Dan Moylan - ASR Show Director
From the days of repping brands on the road, to his current status as ASR Show Director, Dan Moylan has been in the action sports industry through thick and thick, and his experience shows through his continued effort to bring the industry together at one destination, the Action Sports Retailer show (ASR). Dan knows the industry inside and out and has been surfing for the better part of his life. Rumor has it, he’s even been spotted skating a pirate ship – the plot thickens below.

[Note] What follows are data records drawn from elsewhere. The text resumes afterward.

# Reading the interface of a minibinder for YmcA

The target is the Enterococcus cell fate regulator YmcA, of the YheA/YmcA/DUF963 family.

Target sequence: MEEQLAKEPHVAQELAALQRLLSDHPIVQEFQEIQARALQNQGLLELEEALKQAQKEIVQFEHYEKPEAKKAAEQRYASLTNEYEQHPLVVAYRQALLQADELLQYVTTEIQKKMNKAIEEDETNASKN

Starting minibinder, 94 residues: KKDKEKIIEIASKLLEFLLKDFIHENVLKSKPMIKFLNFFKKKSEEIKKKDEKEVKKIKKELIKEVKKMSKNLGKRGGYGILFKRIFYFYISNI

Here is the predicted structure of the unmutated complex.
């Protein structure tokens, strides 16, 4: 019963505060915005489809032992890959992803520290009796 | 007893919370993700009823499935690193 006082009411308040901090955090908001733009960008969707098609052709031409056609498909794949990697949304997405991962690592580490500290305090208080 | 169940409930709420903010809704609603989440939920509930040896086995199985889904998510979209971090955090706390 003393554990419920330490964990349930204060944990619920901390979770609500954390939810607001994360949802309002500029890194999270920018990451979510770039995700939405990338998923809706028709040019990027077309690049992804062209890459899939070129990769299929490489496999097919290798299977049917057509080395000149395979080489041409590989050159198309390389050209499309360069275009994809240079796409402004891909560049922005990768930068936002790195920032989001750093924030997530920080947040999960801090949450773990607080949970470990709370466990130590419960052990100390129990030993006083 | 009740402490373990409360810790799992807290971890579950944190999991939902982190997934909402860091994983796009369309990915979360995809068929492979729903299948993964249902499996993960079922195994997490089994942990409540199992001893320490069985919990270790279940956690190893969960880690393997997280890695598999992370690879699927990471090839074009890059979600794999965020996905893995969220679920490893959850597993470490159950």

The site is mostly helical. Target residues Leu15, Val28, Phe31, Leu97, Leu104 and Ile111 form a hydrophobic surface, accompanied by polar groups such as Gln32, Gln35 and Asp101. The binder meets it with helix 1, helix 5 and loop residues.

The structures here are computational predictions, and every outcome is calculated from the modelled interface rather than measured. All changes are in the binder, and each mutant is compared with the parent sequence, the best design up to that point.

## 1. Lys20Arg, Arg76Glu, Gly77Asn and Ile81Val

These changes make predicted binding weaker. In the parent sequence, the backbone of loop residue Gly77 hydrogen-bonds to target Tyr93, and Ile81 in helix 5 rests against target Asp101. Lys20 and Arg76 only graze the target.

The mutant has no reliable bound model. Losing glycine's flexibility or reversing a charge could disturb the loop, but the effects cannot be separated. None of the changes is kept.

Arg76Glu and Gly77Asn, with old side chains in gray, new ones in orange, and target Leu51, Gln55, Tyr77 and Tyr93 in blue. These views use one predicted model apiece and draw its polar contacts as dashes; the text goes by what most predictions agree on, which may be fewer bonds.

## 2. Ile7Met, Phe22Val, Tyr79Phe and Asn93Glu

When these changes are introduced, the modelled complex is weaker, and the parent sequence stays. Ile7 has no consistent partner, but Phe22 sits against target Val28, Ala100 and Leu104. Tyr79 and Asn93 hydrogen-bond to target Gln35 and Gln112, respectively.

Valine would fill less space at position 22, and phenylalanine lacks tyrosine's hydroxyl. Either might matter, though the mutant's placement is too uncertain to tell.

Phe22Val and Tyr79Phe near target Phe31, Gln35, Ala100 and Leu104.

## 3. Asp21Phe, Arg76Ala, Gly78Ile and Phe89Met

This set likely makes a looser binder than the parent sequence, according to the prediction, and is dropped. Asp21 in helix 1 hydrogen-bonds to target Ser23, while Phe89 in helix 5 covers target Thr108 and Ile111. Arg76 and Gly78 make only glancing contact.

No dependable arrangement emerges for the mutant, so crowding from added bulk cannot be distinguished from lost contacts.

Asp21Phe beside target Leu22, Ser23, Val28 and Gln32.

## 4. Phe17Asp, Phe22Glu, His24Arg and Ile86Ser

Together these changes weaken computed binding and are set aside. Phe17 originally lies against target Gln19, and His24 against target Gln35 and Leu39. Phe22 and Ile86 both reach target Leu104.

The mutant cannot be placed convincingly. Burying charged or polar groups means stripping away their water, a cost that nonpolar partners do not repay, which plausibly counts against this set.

Dan joins the scene to divulge “The Tale of Moylan,” along with a firsthand look into his career at large. To top it off, he also provides detailed insight into the spectrum of shows to hit the ASR scene this August 13-15, 2010. Without further a due, here’s Dan to start the show.
Who is Dan Moylan?
I’m the youngest of 14 children, a father, husband, friend, surfer, tradeshow lurker/director, and a person passionate about protecting and growing the action sports industry. Or as my friends are starting to describe me, “...home-slice has a pirate ship themed playground feature/gardening and construction shed/skate ramp all built into his backyard.” Yeah, you create something like that at your house for yourself, friends, kids and wife all to enjoy, and you kind of get pigeon-holed into a certain box. I have to give Jim Bell and his daughter Chloe special thanks for pouring their heart and soul into that skate ramp project.
ASR has made some big moves recently, with the addition of Crossroads, Class, and now Sacred Craft. Were you involved in making any of this happen?
Anytime we add a major event or change, the show and the whole team’s involved. We need operations/logistics details to figure out how to actually make it come to life, marketing to let retailers and brands know about it, engage city government and infrastructure partners, and sales/customer service to secure commitments.
For my part, I work on creating the overall strategy, and then line up the pieces and focus on giving everyone the ideas and tools to make it a reality. If I really think at how I’m successful at pulling this all off with so many moving pieces and aspects to manage, I’d say it’s not my formal education or even years of experience in the industry; I really owe it to my family life growing up. Growing up in a very diverse, competitive, open-minded, and loving family of 16 people prepares you for just about any task or challenge that life presents.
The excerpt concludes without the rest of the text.